(EXERCISE MATERIAL Opens)
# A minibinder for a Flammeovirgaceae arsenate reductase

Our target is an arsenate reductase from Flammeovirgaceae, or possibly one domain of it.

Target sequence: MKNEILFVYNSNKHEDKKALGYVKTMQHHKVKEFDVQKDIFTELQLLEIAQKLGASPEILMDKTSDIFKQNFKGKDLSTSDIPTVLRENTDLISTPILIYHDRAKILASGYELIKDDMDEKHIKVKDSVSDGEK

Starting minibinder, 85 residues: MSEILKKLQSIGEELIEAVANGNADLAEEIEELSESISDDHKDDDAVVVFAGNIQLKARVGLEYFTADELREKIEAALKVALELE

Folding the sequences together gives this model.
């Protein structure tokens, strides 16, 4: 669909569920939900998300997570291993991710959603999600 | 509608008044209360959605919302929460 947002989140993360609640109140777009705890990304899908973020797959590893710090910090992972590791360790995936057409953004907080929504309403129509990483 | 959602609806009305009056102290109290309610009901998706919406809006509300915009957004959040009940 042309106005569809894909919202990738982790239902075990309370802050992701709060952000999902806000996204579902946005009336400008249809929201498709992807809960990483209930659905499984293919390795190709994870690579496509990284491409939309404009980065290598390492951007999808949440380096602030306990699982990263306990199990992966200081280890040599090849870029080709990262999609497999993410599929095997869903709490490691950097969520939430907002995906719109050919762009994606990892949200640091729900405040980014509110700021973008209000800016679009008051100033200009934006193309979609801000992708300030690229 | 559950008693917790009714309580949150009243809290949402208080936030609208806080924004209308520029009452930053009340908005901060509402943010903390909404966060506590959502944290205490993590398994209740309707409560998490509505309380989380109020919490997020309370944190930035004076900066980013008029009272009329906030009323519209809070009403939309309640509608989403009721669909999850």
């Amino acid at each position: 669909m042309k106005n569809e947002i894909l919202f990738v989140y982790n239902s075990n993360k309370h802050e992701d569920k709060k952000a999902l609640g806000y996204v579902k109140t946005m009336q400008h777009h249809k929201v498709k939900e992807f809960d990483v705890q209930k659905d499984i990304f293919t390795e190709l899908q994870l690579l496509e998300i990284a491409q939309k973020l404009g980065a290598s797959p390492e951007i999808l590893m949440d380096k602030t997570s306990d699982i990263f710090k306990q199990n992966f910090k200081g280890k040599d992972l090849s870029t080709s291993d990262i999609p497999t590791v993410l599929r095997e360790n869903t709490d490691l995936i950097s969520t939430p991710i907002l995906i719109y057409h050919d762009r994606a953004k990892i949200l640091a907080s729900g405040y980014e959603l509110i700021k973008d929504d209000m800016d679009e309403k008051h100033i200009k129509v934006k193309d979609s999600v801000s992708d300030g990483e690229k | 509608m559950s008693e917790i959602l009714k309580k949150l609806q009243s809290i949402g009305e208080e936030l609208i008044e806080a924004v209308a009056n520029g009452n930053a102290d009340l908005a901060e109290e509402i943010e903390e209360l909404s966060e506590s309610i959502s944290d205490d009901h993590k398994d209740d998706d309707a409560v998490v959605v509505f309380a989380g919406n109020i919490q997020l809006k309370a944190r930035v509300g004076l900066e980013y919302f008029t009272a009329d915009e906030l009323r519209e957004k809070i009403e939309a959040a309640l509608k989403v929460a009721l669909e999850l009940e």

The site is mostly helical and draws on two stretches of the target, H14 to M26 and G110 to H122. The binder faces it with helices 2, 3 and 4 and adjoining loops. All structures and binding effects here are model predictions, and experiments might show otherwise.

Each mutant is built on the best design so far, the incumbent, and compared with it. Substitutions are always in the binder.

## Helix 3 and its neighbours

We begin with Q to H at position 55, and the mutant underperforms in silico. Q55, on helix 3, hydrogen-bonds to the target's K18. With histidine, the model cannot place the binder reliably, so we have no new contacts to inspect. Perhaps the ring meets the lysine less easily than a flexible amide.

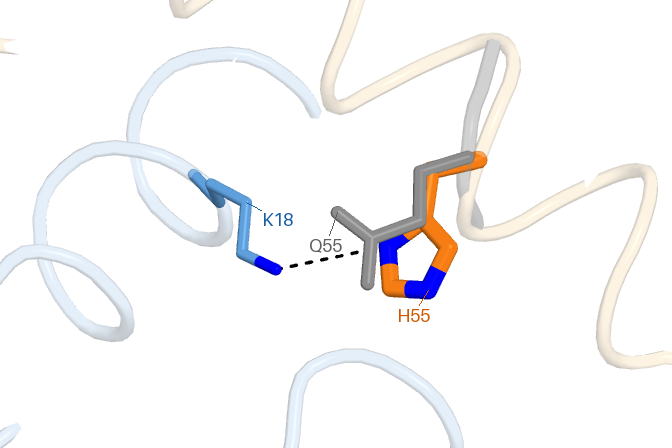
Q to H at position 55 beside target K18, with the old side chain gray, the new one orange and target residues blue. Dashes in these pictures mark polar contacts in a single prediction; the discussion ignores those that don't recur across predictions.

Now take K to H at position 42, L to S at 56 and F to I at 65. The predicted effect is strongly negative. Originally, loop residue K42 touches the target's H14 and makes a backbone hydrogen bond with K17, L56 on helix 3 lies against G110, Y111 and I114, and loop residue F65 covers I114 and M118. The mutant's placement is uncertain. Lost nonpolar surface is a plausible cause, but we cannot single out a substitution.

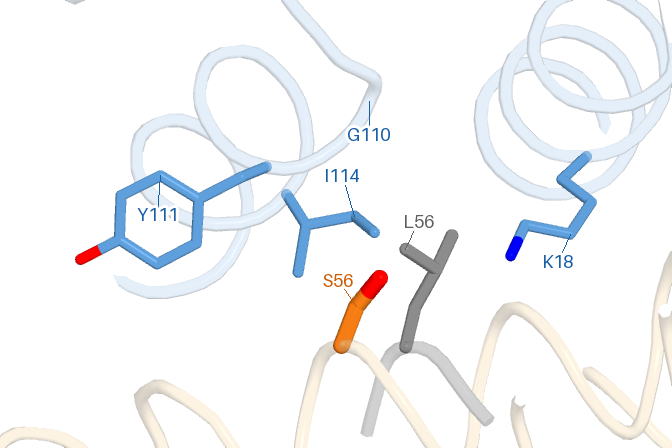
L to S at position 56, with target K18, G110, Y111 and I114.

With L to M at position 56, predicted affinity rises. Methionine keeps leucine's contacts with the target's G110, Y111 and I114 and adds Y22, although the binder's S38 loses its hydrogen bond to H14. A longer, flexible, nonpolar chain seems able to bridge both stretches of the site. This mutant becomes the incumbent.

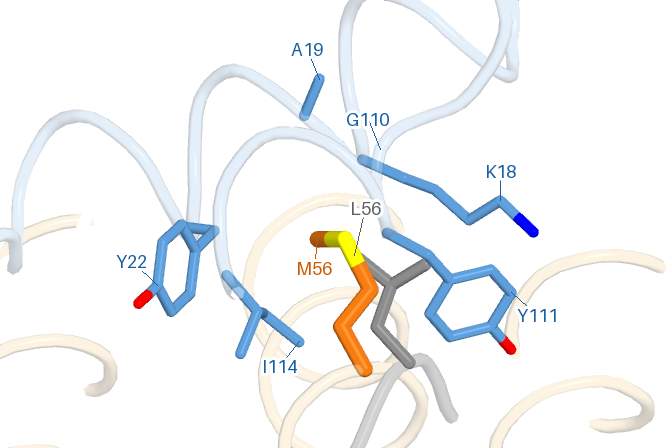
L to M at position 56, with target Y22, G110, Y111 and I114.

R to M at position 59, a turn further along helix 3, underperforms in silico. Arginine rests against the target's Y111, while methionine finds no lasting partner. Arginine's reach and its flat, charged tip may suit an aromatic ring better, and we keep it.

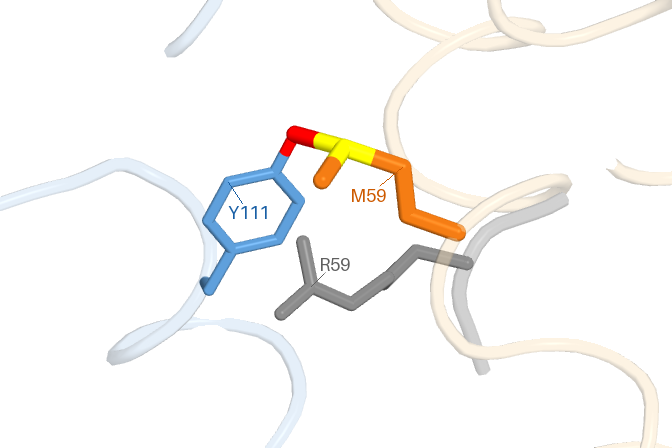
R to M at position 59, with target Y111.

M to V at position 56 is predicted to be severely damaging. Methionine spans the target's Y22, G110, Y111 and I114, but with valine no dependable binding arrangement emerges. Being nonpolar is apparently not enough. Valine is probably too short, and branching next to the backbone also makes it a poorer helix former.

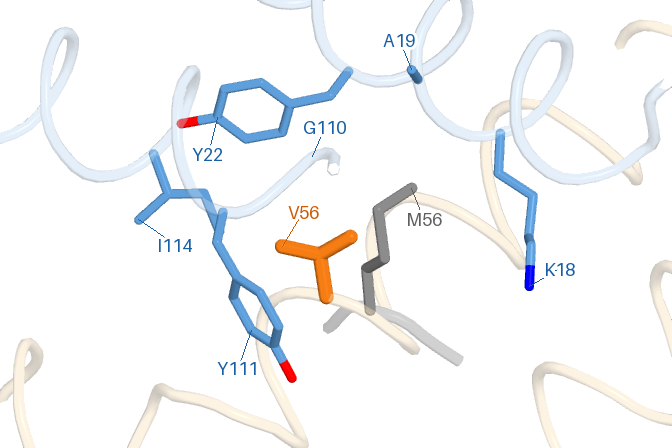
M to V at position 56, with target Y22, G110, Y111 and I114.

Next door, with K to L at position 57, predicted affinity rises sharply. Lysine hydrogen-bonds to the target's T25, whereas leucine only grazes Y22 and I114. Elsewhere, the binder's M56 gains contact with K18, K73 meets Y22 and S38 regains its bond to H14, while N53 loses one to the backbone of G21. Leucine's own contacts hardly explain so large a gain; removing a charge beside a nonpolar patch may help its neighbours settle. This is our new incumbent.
(EXERCISE MATERIAL Closes)
> DESCRIPTION OF THE TASK:
Look back at the data above, then output exactly the lines from the line holding "L to M at position 56, with" up to and including the line holding "R to M at position 59, with target Y111.". Leave out the pictures.

> EXPECTED ANSWER:
L to M at position 56, with target Y22, G110, Y111 and I114.

R to M at position 59, a turn further along helix 3, underperforms in silico. Arginine rests against the target's Y111, while methionine finds no lasting partner. Arginine's reach and its flat, charged tip may suit an aromatic ring better, and we keep it.

R to M at position 59, with target Y111.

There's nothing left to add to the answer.